Super needs to be paid 28 days after the end of each quarter.  See our due dates FAQ for more information.

What is a Superannuation guarantee charge (SGC)?

If you do not pay an employee's minimum superannuation guarantee amount on time and to the right fund, you must:

  • pay the superannuation guarantee charge (SGC); and
  • lodge an SGC statement with the ATO.

You must lodge the SGC statement 1 month after any missed superannuation payment.

The SGC is more than the super you would have otherwise paid to the employee's fund and is not tax deductible. When eligibility requirements are met, late super payments can be used to offset the SGC, pay super in the current quarter or put the payment towards future super payments.

Working out the SGC

The superannuation guarantee charge is made up of a number of factors including a “super guarantee shortfall” (basically the unpaid super + a “no choice” penalty), nominal interest of 10% per annum and an administration charge of $20 per employee per quarter.

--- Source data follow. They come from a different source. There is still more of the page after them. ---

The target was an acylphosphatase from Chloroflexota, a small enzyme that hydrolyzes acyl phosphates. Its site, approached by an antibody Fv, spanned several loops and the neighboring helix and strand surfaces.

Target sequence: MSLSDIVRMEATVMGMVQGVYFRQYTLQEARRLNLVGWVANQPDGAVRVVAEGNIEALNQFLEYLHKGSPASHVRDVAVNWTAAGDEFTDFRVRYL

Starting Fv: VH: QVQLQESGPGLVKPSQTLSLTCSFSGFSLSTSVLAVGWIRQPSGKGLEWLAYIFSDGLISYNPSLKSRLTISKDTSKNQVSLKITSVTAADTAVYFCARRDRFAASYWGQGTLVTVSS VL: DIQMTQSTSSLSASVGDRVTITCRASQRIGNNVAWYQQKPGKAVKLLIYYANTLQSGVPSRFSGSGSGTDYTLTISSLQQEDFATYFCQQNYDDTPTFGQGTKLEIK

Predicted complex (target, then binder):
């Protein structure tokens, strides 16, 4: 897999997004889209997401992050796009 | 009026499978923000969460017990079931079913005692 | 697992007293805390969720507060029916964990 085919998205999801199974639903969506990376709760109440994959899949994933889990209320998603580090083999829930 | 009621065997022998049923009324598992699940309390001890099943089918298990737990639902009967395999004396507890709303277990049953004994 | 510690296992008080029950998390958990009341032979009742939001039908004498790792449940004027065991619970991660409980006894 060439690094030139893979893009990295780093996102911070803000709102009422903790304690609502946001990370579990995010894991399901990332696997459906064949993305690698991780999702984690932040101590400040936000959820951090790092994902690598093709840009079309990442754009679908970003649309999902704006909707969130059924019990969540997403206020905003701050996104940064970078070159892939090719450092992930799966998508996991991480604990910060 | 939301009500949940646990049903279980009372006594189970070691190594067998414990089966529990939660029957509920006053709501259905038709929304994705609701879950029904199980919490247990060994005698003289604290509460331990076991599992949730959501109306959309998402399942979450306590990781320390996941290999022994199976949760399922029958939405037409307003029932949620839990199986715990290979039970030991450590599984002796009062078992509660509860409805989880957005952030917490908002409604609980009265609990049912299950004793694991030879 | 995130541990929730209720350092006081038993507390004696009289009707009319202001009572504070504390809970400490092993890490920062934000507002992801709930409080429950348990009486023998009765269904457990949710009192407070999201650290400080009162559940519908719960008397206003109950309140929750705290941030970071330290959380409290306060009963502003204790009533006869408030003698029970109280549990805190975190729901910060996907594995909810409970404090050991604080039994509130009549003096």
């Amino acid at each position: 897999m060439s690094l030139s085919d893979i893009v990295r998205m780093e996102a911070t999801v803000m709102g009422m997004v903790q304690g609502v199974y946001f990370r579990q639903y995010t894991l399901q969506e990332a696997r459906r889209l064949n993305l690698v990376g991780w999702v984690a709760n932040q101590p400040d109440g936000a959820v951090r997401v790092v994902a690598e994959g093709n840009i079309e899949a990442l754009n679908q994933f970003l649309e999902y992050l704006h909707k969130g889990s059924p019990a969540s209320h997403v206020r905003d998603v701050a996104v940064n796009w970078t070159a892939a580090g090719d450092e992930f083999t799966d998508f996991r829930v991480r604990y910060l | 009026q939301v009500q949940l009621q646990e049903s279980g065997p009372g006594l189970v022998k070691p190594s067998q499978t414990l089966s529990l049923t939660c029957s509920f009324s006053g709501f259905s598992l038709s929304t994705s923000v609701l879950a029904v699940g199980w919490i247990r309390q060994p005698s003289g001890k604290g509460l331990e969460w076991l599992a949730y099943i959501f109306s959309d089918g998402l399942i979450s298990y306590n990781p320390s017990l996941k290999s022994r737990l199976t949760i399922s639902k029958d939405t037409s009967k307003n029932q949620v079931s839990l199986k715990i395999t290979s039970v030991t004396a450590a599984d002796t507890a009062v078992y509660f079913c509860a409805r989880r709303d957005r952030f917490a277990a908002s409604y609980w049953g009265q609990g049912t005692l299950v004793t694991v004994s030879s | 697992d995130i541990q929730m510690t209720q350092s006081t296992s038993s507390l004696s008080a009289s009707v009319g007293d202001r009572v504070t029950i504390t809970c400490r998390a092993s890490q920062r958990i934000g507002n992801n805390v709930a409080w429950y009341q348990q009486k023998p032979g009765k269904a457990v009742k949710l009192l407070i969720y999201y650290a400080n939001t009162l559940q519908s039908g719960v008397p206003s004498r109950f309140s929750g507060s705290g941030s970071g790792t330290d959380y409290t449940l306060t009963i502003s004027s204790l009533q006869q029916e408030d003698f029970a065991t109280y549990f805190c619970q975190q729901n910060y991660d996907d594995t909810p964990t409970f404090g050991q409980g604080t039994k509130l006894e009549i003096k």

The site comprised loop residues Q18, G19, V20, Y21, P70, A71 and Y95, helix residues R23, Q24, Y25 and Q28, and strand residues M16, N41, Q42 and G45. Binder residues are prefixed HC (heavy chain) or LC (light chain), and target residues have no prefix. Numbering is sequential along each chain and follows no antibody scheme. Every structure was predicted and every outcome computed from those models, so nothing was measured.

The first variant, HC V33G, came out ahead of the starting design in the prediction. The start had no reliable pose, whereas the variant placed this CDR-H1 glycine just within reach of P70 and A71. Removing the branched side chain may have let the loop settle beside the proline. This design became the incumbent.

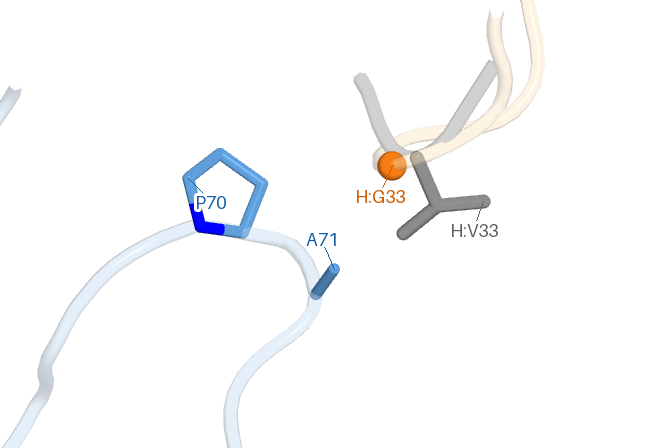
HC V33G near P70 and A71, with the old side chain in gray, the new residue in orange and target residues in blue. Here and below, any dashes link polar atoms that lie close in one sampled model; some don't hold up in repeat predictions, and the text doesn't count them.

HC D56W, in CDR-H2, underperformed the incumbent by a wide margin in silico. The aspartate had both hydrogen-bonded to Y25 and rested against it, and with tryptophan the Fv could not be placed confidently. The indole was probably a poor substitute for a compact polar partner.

Working out your SGC can be a little tricky, so the ATO provides some useful tools to help employers with their calculations. These include the ATO’s electronic SGC Statement Calculator Tool and an Excel spreadsheet version of the calculator.


Why lodge the SGC statement on time?

When you lodge on time, you can access ATO support services that provide help with paying. If you cannot pay in full, but you lodge by the due date, you may be able to set-up a payment plan to pay in instalments.


If you miss a due date, interest for paying super will accrue until you lodge your SGC statement. Nominal interest is part of the SGC and, by law, cannot be reduced or waived.


If you pay, but are late, there are also options to offset any late payments against any superannuation guarantee charges.